With the X Factor, popular culture and some notion of the public (however degraded) coincide, as they did on something like Top Of The Pops. But the differences between the X Factor and Top Of The Pops - some of them delineated in this intriguing post by Tom Ewing - bring out the contours of the shiny new Iculture conservatism. It was the combination of public space and market dynamics that made Top Of The Pops intermittently entralling: here was a space that was contested, in which the new could erupt unpredictably. The X Factor, by contrast, and as is well known, presents us with the standard Iculture 'choice' between pre-selected, ultraconservative options: it's a Tin Pan Alley 2.0 in which nothing will ever happen again.

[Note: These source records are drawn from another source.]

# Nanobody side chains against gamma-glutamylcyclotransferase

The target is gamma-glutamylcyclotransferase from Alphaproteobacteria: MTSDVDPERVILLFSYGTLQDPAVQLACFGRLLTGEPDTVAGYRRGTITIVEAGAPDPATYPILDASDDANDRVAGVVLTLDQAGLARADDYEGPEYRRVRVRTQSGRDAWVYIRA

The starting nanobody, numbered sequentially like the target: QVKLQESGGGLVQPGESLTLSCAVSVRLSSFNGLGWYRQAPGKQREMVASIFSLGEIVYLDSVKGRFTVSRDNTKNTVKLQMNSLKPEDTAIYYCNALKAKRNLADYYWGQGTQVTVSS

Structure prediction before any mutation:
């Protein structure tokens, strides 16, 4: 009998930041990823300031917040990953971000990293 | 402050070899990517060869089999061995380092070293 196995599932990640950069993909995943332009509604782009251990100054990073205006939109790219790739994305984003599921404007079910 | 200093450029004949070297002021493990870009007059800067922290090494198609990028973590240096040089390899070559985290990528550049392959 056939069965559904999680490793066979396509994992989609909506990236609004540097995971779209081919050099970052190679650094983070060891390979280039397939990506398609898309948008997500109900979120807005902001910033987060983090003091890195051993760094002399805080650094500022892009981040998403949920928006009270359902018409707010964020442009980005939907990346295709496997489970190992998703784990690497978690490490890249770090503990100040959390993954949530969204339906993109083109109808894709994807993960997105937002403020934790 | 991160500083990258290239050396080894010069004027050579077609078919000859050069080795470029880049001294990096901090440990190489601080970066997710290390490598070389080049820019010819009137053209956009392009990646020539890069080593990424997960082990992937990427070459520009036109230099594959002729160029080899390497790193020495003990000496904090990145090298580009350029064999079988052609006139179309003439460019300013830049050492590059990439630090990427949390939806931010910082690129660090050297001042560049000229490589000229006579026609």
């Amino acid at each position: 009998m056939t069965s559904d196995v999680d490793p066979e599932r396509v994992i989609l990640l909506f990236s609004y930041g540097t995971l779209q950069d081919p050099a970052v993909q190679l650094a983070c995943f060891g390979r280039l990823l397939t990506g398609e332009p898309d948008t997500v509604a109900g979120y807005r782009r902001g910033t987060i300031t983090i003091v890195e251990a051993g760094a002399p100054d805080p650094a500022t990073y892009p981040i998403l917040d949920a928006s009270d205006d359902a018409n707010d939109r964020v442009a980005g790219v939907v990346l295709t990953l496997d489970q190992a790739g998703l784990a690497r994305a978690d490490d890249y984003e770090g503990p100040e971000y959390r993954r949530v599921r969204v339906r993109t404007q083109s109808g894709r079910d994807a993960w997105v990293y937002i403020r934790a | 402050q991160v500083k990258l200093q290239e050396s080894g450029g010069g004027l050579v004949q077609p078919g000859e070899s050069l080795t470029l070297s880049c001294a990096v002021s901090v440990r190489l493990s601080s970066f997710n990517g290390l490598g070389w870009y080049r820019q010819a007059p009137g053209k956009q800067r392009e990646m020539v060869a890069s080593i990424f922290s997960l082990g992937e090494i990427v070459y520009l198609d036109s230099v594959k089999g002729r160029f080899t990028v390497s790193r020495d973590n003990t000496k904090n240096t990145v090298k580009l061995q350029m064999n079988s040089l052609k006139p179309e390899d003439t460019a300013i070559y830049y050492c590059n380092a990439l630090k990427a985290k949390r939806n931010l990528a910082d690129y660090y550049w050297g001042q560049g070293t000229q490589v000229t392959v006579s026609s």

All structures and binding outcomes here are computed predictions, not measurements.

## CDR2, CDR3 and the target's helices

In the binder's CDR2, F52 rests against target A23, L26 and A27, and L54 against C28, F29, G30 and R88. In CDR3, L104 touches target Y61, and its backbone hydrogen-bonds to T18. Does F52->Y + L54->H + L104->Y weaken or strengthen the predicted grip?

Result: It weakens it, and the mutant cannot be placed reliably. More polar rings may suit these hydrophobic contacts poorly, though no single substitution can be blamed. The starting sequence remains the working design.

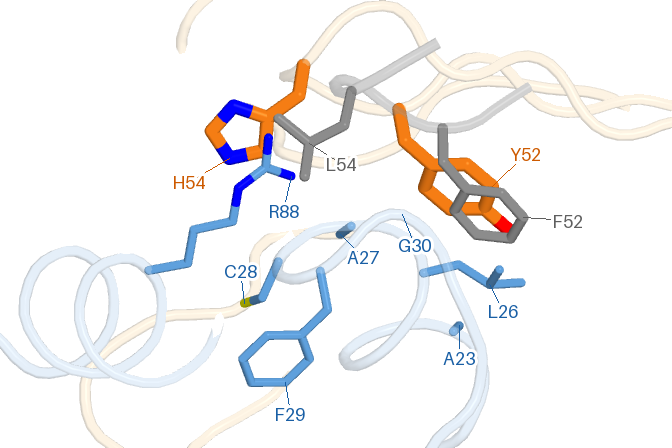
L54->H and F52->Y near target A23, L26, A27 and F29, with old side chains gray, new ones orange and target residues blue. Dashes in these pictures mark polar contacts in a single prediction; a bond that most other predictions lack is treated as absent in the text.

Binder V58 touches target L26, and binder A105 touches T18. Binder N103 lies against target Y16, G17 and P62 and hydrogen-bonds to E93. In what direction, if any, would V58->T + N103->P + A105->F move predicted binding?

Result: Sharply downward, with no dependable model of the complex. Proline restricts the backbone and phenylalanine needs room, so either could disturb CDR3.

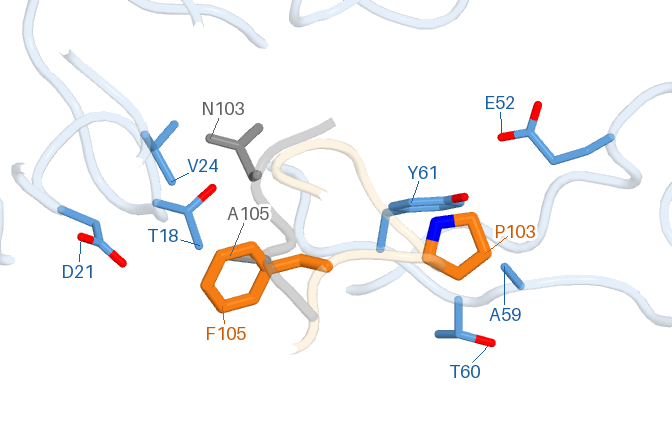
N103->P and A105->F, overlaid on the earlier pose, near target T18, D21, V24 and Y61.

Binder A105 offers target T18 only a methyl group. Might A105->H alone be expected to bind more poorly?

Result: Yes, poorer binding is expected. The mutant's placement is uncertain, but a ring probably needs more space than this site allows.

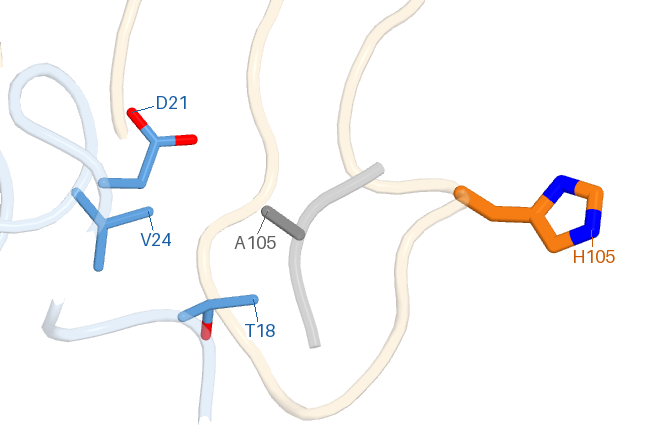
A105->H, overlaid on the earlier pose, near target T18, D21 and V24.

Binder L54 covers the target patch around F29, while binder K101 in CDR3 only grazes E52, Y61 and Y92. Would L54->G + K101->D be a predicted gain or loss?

All of which seems to resonate with the discussion of "predatory capital" and anticipatory capture in Steve Goodman's Sonic Warfare. The most significant use of sound on the X-Factor is not the blandness of the constestants' singing, but the audio-blitz used to hype the show and the performances. This flash-cutting neuronic barrage resembles the hypnotic film montages in The Parallax View or A Clockwork Organge. No sonic cliche is left unused , all those Star Wars whooshes, electricity crackles... (wouldn't it be good if someone could develop a proper typology of these sound effects used in film and TV hype - perhaps they already have.) It is a sonic war in the media sensorium, in which the "mediocre audio-visual proramming" that Underground Resistance's Mike Banks warned about is ruthlessly enforced.

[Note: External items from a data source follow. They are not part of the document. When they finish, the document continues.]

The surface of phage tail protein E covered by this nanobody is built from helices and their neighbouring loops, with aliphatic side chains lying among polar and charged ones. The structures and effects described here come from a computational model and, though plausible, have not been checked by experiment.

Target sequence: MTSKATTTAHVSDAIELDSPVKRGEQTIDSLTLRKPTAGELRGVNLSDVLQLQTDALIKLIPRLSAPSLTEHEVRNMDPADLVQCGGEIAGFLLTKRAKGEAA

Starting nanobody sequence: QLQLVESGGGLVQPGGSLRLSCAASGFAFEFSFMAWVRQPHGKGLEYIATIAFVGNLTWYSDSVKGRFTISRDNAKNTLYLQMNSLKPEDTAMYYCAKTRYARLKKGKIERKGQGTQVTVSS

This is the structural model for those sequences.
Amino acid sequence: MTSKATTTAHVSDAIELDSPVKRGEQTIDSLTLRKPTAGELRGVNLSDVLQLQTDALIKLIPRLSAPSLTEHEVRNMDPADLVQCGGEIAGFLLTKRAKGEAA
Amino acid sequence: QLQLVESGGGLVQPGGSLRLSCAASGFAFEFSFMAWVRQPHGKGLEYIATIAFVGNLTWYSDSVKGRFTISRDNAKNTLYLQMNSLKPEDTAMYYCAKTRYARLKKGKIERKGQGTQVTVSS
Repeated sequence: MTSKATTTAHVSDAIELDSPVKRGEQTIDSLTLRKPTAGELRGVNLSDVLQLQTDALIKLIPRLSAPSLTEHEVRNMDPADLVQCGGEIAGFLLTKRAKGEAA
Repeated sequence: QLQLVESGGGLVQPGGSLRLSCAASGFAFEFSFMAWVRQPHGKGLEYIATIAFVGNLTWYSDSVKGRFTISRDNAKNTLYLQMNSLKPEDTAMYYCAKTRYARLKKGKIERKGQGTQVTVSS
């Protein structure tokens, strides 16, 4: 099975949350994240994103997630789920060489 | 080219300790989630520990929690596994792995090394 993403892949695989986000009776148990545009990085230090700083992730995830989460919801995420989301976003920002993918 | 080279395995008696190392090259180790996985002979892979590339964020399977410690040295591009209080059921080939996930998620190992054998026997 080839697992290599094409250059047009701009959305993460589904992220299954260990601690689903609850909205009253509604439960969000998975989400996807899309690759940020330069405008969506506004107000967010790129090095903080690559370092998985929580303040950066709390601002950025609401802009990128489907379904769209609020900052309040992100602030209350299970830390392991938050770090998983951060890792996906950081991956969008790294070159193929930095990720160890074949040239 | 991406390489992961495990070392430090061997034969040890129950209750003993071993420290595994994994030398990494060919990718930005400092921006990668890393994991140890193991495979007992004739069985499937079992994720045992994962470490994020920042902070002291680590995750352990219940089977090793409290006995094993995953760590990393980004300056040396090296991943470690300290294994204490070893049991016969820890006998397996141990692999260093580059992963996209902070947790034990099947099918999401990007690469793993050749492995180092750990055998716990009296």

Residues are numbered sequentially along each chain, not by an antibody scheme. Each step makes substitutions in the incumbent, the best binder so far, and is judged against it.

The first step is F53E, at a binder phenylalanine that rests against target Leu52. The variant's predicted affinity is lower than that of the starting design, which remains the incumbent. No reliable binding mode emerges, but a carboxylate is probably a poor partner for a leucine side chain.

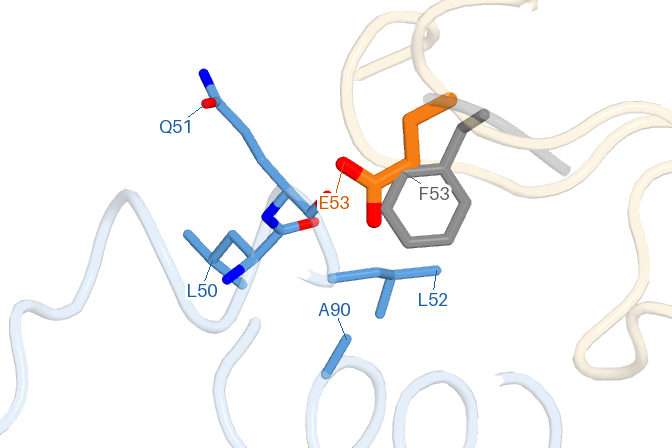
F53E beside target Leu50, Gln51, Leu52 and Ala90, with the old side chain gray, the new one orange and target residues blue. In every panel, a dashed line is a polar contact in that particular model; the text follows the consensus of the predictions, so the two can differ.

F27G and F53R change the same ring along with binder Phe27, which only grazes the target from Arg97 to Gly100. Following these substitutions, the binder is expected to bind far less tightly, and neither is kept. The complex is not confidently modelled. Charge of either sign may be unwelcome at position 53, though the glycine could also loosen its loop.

In the New Statesman piece, I talked of a shiny new boredom, and boredom is certainly part of the phenomenological make-up of the current Iculture lite entertainment regime. Yet what the allure of X Factor - and of reality TV in general - has depended upon is some combination of boredom and fascination: something like a cybernetic upgrade of Heidegger's idle talk, ambiguity and curiosity perhaps. But Sonic Warfare's language of virology, of deja entendu hype-temporalities, of a militarised control of perception, seem equally apt in relation to a phenonemon which so obviously depends upon the manipulation of noise - circus barker hyperbole and crowd hysteria as well as all the FX.

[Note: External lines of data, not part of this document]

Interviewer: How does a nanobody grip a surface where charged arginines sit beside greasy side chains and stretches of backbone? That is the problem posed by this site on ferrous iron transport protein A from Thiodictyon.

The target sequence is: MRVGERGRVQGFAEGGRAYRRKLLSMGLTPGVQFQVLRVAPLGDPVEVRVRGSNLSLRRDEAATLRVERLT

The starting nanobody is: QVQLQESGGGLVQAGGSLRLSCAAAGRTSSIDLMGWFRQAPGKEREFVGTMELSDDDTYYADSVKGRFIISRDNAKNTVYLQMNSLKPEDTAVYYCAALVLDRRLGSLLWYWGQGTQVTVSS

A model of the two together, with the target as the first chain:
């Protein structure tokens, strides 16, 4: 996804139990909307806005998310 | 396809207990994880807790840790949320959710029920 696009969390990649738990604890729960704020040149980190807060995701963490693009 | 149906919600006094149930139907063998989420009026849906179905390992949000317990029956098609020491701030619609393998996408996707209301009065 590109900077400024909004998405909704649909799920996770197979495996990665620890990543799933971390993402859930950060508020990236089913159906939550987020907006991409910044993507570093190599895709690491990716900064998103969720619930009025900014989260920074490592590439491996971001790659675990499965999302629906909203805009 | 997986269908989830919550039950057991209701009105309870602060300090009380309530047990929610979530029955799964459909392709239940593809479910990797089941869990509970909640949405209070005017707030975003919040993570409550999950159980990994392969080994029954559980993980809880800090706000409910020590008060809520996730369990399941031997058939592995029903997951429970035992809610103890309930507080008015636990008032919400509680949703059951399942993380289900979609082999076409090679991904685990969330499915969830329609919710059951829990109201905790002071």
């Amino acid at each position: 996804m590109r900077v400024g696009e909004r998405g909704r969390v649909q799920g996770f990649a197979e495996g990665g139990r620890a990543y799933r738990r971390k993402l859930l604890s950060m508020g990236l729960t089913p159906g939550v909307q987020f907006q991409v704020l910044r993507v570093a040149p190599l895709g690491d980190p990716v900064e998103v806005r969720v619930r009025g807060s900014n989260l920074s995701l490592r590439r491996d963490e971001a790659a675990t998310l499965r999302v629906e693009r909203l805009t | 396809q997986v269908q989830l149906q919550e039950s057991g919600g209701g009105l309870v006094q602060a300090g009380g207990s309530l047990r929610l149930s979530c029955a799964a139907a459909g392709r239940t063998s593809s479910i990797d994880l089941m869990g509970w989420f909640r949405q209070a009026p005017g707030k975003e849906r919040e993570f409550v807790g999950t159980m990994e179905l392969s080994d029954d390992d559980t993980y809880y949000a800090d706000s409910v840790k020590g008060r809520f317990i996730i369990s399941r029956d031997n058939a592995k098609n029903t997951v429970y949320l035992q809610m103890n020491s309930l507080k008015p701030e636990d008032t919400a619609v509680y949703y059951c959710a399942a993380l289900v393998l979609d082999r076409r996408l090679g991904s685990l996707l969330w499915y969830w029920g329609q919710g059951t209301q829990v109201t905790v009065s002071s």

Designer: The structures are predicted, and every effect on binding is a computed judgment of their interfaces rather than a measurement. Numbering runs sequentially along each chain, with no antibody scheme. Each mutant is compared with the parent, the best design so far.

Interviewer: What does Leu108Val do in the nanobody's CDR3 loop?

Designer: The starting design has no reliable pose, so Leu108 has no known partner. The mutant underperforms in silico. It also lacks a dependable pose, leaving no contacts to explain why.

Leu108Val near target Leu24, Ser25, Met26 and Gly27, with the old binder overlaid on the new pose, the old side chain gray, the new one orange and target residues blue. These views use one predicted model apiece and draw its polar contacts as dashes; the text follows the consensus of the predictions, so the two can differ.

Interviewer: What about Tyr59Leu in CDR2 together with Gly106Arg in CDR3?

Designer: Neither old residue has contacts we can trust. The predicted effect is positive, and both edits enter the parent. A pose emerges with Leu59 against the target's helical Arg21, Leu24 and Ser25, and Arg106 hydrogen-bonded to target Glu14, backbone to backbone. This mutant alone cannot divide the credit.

The control apparatus also involves the use of hypnotic verbal commands which induce us to distrust our own eyes and ears. Shambolic performances by rehab superstars such as Whitney Houston (madwoman fresh out of the attic) and Robbie Williams (pupils dilated enough, Robbie?) are routinely greeted as "amazing". The effect is not to convince us that the performances are good, but rather to indicate the imperviousness of the 'official' PR narrative to our response. Even if we have seen that the emperor is naked, the big Other has not. The situation is reminiscent of Deleuze and Guattari's claim in A Thousand Plateuas that official announcements concern not what is true, but what we are now supposed to believe. The juggernaut will roll on, whatever we think. Ignore the quality, look at the sales figures now being flashframed onto your optic nerve.
The significance of the RATM thing might be to hold up the juggernaut, in what would be a proper negation of a negation, the termination of a non-event. Could it be time for another war on pop, such as was declared by Ian Penman twenty-five years ago, at the moment that postpunk finally died and the media chat vortex which now consumes and subsumes everything started to coalesce?
Or of War on Want: war on lack, on something missing and desirable, to speak of a poison or virus that is also our remedy, an enemy that is also our goal, a formidable opponent, a lost ideal?"